With ER now claiming that individual cartridges can and do work, (Liberty and Schlumberger have worked closely with ER), the anticipated rollout of this hardware should cut costs of completions down significantly.

Going forward, companies may use smaller, cheaper centrifugal pumps by which the high pressure can be applied to the lower-pressured frac fluid. 

 

Furthermore, the deployment of natgas fueled electric frac fleets continues apace.

Providing a fuel savings of ~$250/$300 thousand per well, legacy operators (cough, Haliburton, cough) are in a vulnerable position.

 

In a somewhat related matter - that is, lower costs for unconventional production going forward - the recent news about EQT possibly acquiring XTO's 800,000 leased acreage and over 350 producing wells for $750 million will be a watershed event if it comes to pass. (Sounds like EQT released the info to pressure XTO to act).

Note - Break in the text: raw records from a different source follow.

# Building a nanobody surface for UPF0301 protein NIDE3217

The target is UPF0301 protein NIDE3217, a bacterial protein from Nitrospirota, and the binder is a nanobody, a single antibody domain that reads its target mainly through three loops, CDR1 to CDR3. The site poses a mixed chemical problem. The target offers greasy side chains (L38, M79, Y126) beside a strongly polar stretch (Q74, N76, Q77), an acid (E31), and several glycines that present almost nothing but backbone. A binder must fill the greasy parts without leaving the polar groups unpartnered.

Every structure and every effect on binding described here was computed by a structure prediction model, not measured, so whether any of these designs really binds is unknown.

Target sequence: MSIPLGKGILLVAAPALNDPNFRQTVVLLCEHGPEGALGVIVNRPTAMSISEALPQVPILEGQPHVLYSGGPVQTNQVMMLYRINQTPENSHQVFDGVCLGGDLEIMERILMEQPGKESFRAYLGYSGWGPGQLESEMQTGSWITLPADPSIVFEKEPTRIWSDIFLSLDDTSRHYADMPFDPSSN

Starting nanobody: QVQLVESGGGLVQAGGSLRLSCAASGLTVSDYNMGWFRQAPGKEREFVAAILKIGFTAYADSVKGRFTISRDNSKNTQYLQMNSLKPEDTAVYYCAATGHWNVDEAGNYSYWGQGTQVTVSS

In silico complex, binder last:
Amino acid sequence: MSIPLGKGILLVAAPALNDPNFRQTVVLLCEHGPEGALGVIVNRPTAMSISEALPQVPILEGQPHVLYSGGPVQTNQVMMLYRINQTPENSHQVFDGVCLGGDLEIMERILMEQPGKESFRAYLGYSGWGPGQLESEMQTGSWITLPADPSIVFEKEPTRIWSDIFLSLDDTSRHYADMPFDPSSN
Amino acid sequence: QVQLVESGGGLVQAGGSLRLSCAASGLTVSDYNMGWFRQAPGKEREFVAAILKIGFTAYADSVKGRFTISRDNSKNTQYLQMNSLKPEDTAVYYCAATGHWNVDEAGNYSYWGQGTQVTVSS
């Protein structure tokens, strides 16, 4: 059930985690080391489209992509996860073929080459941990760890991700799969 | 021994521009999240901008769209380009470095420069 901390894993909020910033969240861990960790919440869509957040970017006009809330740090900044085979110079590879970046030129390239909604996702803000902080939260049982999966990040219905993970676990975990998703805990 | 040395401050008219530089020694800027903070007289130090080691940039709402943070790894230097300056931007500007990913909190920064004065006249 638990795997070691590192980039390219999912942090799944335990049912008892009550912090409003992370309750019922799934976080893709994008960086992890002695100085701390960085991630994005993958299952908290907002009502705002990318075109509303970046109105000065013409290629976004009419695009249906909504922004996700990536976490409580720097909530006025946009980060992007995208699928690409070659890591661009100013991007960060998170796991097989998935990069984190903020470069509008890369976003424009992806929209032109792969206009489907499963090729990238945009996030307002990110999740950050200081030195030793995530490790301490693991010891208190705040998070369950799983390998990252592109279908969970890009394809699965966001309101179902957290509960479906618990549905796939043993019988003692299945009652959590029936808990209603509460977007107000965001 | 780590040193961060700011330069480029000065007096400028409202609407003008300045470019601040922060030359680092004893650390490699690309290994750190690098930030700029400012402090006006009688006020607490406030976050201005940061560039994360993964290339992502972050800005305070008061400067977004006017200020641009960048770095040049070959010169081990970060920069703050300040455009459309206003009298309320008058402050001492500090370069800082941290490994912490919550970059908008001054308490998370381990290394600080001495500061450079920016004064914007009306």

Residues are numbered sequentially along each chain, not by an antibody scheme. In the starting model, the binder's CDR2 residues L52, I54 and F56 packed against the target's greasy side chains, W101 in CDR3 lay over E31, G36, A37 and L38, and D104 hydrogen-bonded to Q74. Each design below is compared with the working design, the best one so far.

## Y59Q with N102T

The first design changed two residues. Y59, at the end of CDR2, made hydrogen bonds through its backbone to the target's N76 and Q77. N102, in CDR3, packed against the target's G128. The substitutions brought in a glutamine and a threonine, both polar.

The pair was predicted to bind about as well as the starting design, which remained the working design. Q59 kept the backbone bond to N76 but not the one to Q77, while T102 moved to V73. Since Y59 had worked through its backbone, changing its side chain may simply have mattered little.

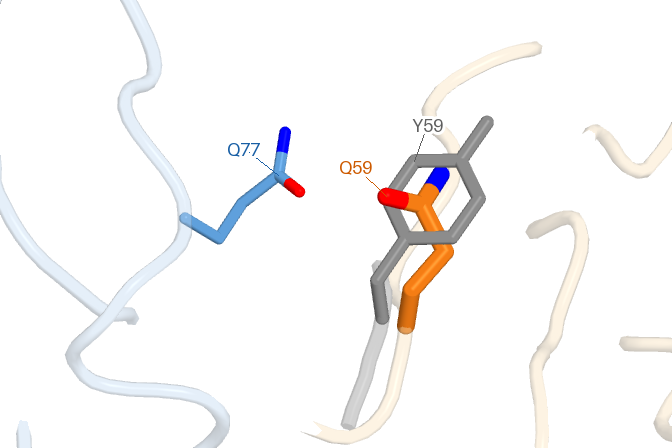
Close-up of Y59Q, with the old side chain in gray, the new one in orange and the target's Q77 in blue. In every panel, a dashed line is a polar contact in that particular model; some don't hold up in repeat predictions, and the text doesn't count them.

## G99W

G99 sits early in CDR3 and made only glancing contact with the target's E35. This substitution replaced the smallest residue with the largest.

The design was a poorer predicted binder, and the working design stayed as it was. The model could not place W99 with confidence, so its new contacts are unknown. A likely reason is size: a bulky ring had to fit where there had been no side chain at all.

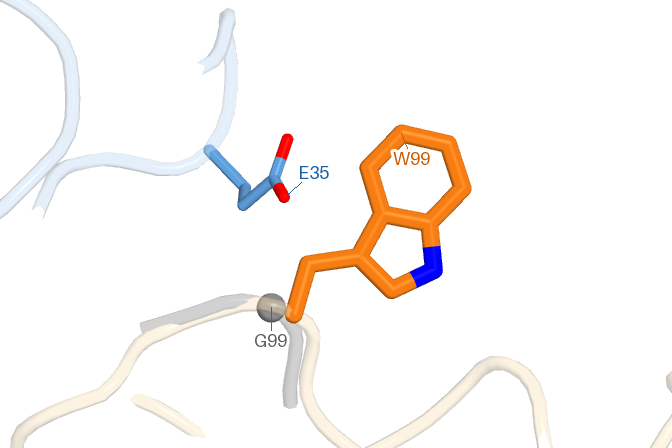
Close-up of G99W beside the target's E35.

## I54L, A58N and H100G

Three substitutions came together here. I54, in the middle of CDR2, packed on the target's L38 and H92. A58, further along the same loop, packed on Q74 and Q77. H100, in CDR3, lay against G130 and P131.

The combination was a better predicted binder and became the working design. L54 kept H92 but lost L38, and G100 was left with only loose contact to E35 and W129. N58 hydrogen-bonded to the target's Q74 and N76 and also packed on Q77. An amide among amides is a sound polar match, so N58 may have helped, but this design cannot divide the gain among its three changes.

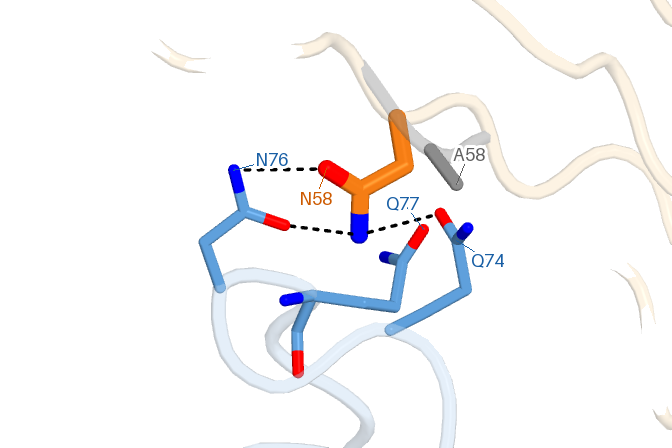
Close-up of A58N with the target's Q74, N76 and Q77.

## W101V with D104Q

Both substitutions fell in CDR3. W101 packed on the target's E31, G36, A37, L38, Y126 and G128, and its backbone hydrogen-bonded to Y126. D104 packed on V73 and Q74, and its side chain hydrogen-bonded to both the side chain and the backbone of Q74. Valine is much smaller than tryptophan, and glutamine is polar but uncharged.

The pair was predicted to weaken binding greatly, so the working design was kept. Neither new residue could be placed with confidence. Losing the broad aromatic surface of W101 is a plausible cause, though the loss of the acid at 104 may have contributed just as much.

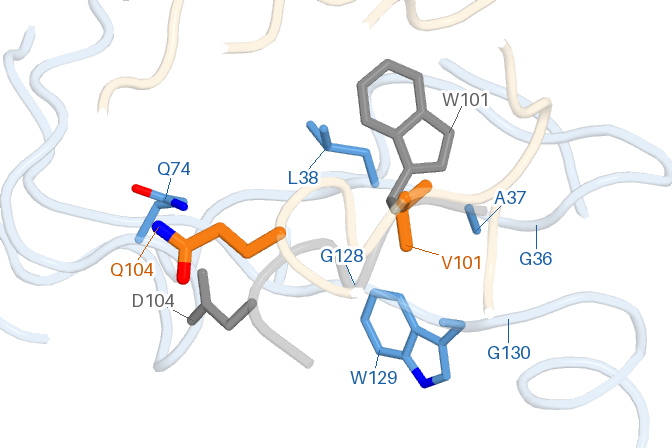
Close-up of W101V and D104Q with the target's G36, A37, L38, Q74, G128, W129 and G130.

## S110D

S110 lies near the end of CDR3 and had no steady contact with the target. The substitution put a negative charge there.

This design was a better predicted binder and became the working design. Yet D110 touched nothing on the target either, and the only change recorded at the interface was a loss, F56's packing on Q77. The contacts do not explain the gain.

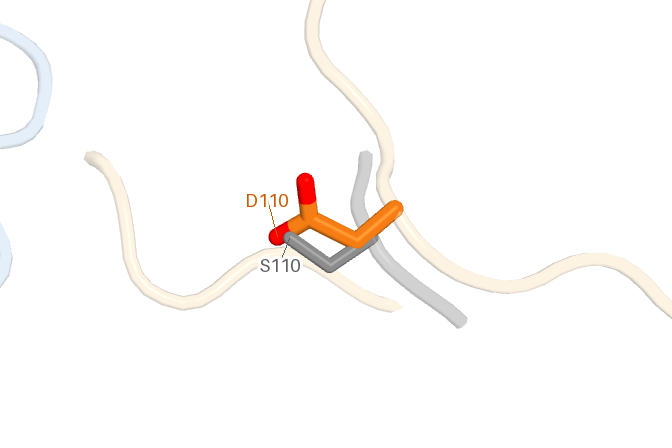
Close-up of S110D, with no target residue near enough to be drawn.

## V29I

Buying 350 producing gas wells at $2 million per - acreage and a pipeline interest thrown in -  is a complete steal by any standard. The fact that land swapping may ensue (contiguous acreage is worth its weight in gold in the Appalachian Basin), virtually guarantees viable production at sub $2/mmbtu ... just as Seneca/NFG has claimed when it 'stole' SWEPI's north central Pennsylvania properties awhile back.

 

The global and domestic competitors, the alternative industries fighting low cost US oil and gas, the Pearl Clutchers who forsee doom and gloom around every corner will AGAIN be stunned at the incredible tenacity, the resilience of these ever so tough upstream operating companies.